How Long Does It Take For The Earth To Revolve Around The Sun?
We are all aware that the Earth revolves around the Sun in an imaginary elliptical orbit created due to the gravitational forces between the earth and the sun. This elliptical orbit is around 940 million km on which the earth travels at a speed of about 29.8 km/s in a counter-clockwise direction. The speed of revolution changes according to the earth’s position in the orbit. At the positions with least distance from the Sun (perihelion), the speed is about 30.29 km/s whereas the positions farthest from the sun (aphelion) it is about 29.29 km/s. This means that the Earth takes around 365.256 days to complete one revolution of the orbit. This is what constitutes the year in layman terms. These 365.25 days are rounded off to 365 days for each year and the extra one-quarter day is adjusted every 4 years in the form of an extra day added to the year. This is what we call the Leap year with 366 days and 29th February as the date that makes it to the calendar only once every four years.
How Do Seasons Change?
Since the earth’s orbit around the sun is elliptical in shape with the sun at the center, the earth is at different distances from the sun at different times of the year. This means that the amount of heat received by the earth’s surface also differs based on the distance that separates it from the sun. On top of this, the earth axis is tilted by 23.5 degrees which cause one face of the earth to receive more heat than the other. Breaking this down in simple terms, when the earth is at aphelion positions, it experiences extreme seasons like summer and winter. The hemisphere facing away from the sun experiences winter while the one tilted towards the sun experiences summer. On the other hand, when the earth is at perihelion positions and both the hemispheres receive equal amounts of heat, we experience spring and autumn seasons.
The length of these seasons is based on the time earth spends in a particular region of the elliptical orbit. It spends more time towards the extremes of the major axis of the ellipse rather than at the extremes of the minor axis. This causes summer and winter to be longer than spring and autumn. So, it can be said that the tilt of the earth’s axis along with its revolution around the sun is the reason that we have seasons.
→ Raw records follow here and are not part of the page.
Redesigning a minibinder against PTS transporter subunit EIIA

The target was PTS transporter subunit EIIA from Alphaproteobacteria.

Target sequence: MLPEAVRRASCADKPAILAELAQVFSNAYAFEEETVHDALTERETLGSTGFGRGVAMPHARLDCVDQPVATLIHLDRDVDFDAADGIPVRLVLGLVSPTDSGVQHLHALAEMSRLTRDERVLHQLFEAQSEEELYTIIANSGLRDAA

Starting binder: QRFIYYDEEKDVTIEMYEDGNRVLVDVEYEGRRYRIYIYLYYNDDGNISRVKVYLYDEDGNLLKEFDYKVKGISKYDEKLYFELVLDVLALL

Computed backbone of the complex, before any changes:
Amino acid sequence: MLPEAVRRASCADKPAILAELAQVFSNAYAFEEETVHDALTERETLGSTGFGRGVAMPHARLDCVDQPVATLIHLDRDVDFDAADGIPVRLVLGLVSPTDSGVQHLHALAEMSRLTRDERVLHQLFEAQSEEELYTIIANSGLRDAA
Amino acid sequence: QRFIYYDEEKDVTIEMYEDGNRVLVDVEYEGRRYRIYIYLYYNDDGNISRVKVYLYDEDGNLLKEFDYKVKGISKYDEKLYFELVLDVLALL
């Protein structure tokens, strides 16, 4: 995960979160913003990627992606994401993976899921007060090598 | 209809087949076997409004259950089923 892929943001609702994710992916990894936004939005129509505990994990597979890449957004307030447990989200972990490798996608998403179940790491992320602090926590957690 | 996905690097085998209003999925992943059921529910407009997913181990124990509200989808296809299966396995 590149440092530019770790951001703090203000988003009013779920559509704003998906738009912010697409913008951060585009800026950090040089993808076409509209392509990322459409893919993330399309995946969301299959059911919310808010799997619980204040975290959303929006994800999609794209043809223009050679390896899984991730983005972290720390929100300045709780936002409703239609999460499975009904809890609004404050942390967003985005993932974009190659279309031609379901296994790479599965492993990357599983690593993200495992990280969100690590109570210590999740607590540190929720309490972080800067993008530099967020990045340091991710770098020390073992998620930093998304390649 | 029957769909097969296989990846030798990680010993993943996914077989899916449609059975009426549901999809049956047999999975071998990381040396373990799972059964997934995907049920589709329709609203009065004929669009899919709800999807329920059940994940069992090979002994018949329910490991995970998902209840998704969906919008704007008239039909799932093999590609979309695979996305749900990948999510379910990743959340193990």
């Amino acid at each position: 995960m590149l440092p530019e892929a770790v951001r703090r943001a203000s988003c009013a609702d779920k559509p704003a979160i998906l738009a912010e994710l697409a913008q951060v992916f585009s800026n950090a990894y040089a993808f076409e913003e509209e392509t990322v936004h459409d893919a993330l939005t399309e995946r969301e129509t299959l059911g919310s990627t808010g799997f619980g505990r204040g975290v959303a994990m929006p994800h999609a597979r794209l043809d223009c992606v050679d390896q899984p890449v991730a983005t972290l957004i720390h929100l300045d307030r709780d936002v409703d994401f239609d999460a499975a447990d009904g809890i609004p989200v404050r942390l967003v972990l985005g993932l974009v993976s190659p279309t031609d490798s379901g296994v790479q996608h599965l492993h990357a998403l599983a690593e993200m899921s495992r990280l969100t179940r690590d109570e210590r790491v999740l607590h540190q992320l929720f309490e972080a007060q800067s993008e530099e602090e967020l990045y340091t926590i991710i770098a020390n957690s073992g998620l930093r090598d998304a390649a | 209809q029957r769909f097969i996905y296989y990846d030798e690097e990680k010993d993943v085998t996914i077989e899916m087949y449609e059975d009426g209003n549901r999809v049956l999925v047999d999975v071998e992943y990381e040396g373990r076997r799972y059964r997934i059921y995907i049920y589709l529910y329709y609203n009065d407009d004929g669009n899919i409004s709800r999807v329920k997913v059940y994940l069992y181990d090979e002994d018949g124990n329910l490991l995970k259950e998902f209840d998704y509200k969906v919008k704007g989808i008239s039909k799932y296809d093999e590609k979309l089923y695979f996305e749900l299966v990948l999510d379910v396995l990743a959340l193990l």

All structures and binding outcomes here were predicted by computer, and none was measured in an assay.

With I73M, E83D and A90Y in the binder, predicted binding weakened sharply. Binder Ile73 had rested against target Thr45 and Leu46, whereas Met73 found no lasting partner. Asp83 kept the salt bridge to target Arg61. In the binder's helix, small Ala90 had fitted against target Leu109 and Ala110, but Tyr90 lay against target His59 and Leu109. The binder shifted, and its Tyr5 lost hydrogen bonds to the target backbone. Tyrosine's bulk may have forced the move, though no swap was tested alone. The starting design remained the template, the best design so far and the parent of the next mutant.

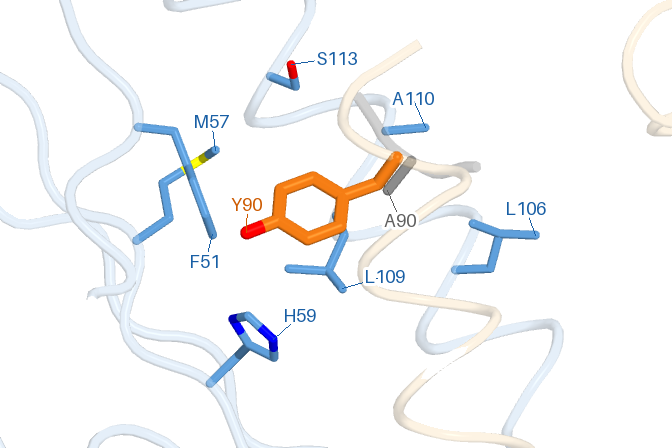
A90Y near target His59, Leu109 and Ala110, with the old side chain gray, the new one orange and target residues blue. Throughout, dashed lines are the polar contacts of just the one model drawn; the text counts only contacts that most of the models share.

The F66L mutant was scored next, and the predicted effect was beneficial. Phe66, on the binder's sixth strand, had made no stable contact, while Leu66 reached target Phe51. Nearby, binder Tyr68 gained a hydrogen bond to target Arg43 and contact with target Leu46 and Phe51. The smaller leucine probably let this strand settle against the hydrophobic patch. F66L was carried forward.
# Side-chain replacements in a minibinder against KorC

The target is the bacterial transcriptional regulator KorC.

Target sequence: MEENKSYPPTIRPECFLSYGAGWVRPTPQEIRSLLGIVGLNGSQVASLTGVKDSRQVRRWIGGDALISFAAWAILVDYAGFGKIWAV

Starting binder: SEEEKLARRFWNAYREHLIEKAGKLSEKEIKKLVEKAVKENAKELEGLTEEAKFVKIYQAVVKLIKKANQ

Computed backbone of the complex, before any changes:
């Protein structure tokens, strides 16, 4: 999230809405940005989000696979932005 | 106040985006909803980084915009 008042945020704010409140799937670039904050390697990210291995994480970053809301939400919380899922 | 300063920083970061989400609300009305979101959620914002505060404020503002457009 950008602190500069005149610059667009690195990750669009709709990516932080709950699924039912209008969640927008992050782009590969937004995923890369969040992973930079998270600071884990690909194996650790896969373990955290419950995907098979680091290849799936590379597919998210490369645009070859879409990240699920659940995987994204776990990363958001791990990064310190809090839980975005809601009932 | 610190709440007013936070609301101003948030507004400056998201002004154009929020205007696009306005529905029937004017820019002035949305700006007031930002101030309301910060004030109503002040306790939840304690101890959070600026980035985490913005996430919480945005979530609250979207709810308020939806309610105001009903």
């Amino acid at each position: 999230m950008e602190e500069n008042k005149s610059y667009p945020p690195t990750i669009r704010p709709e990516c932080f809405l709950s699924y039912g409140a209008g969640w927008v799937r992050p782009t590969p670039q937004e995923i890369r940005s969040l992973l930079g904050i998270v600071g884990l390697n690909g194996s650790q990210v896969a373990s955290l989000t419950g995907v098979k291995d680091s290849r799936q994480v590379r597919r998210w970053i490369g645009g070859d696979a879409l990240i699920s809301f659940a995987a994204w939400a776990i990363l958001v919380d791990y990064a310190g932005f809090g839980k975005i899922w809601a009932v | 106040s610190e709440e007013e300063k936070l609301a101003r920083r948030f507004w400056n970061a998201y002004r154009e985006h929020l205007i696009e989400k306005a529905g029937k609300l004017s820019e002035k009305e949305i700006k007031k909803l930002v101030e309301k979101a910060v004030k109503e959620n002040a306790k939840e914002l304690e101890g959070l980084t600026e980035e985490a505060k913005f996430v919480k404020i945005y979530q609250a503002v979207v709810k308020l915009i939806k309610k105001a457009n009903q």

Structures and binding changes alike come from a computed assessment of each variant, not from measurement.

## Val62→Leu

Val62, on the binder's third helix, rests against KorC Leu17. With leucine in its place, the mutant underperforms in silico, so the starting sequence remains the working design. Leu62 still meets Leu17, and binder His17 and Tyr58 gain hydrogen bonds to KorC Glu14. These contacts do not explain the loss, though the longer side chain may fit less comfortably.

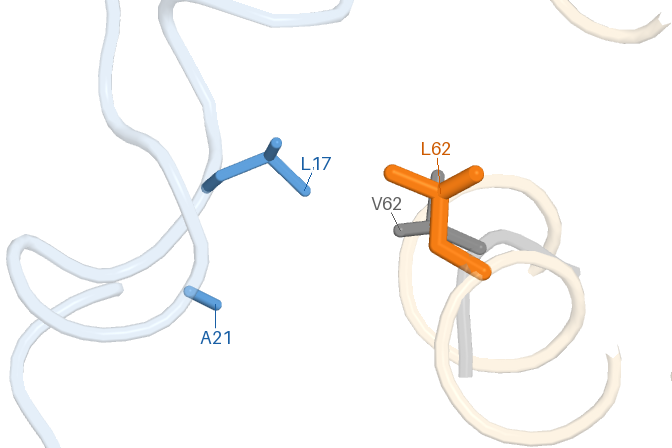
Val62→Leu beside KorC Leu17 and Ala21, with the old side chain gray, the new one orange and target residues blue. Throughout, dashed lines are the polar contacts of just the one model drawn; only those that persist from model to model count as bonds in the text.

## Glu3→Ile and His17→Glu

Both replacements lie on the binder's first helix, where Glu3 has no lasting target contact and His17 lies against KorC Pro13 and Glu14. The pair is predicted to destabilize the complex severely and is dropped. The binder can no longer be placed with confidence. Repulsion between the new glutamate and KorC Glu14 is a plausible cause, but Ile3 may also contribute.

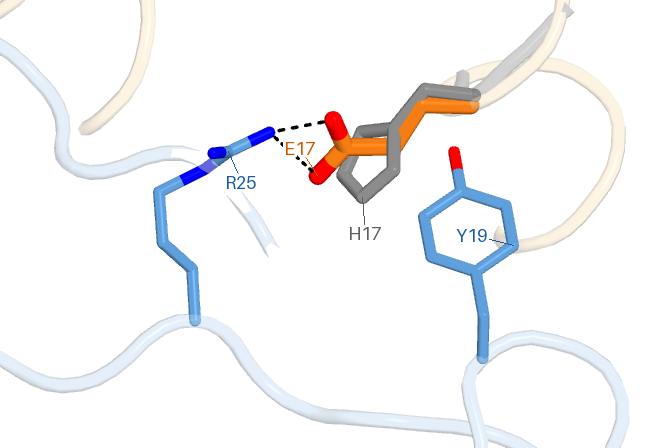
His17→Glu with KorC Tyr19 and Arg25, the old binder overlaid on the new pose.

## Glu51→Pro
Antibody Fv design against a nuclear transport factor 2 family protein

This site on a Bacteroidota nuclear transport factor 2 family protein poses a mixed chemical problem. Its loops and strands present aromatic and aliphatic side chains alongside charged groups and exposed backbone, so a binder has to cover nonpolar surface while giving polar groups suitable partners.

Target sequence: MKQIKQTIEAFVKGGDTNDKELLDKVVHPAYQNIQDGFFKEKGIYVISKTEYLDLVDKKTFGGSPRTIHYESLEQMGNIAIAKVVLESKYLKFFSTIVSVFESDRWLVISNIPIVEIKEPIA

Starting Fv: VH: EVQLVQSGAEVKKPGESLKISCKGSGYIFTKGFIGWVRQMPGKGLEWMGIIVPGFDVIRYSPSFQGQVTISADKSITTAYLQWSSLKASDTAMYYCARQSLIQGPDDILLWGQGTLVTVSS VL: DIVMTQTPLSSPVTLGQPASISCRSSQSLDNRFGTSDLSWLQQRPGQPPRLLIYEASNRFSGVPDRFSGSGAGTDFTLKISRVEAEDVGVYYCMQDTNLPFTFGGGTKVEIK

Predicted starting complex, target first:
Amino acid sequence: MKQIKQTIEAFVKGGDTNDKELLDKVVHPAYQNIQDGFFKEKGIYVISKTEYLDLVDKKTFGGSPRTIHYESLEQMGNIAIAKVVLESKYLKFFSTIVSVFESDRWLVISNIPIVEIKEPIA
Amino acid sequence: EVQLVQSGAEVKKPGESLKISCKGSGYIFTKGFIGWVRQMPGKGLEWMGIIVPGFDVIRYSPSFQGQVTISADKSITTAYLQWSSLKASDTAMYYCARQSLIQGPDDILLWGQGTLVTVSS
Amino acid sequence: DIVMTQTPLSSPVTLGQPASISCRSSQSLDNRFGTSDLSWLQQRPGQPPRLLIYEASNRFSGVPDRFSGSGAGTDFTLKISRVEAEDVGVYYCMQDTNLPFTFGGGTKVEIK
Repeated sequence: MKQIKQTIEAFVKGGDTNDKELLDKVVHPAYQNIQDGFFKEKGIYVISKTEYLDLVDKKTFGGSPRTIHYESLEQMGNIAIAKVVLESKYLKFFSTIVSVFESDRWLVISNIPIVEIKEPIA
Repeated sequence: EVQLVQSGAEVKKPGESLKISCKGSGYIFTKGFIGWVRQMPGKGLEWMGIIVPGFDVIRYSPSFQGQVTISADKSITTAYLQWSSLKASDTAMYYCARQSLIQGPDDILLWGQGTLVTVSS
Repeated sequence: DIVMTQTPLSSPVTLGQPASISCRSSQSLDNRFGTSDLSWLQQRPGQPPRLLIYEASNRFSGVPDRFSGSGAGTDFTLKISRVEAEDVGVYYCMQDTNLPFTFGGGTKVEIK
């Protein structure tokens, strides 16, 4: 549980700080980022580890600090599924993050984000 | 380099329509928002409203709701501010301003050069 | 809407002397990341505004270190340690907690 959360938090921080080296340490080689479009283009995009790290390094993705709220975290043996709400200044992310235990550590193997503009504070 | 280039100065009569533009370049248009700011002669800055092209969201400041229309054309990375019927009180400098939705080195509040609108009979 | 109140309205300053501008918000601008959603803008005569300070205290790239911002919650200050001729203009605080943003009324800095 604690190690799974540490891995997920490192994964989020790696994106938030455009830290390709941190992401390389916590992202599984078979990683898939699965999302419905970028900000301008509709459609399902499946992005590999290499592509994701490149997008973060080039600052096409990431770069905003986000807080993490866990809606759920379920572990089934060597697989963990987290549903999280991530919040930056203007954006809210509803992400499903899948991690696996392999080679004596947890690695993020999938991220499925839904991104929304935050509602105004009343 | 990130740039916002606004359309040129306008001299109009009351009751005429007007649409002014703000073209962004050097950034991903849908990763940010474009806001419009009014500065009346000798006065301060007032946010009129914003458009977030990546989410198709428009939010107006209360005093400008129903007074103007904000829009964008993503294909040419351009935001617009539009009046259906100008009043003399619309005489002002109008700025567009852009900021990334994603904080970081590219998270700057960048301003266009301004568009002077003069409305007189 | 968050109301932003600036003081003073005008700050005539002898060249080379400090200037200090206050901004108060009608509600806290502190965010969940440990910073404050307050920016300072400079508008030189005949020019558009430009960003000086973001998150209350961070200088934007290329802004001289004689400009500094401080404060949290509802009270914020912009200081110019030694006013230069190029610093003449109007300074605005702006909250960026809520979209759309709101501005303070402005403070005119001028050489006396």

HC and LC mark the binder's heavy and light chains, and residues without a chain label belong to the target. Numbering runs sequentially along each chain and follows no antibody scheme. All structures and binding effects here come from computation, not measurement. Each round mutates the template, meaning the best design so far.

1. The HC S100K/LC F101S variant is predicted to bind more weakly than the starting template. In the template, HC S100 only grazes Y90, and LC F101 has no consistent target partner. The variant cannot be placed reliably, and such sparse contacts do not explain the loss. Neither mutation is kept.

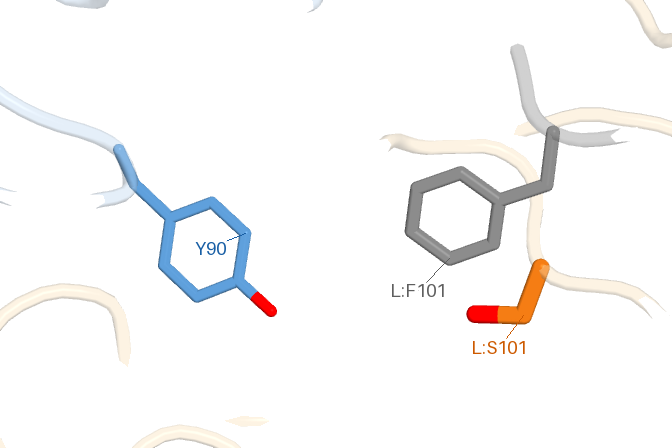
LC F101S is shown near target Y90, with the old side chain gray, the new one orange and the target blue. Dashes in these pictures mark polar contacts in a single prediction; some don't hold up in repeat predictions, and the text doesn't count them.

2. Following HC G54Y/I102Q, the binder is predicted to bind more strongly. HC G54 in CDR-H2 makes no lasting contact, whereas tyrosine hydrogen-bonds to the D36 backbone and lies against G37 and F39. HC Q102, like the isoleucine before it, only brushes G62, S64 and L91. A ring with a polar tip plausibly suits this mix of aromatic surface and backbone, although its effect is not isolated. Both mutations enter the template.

Why Does the Revolution Time of a Planet Matter?
We all know the sequence of planets for nearest to farthest from the sun. Based on this knowledge, we can conclude that the orbits of these planets also vary in size according to their distance from the Sun. But it is important to note that the variation is quite vast. With Mercury requiring only around 88 days to revolve around the sun to Pluto requiring close to 248.59 earth years for one revolution. This essentially means that a person aged 249 years on earth would essentially be only 1-year-old on Pluto, if we go by the earth’s convention of calculating age. Considering only the new planets, i.e. the last planet being Neptune. Neptune requires around 164.8 years for one revolution.
This difference in revolution times around the sun helps us put in perspective the difference that living on these planets would create. For example, considering that the human species is paving its way towards colonizing Mars, we might have to redesign some conventions that are based on the planet’s rotation and revolution. Considering Mars takes 1.88 years to revolve around the Sun, a person aged around 2 would be only a year old on Mars. This forces us to think that being a multi-planetary species is no cakewalk. It will require the human race to rethink everything that we’ve taken for granted.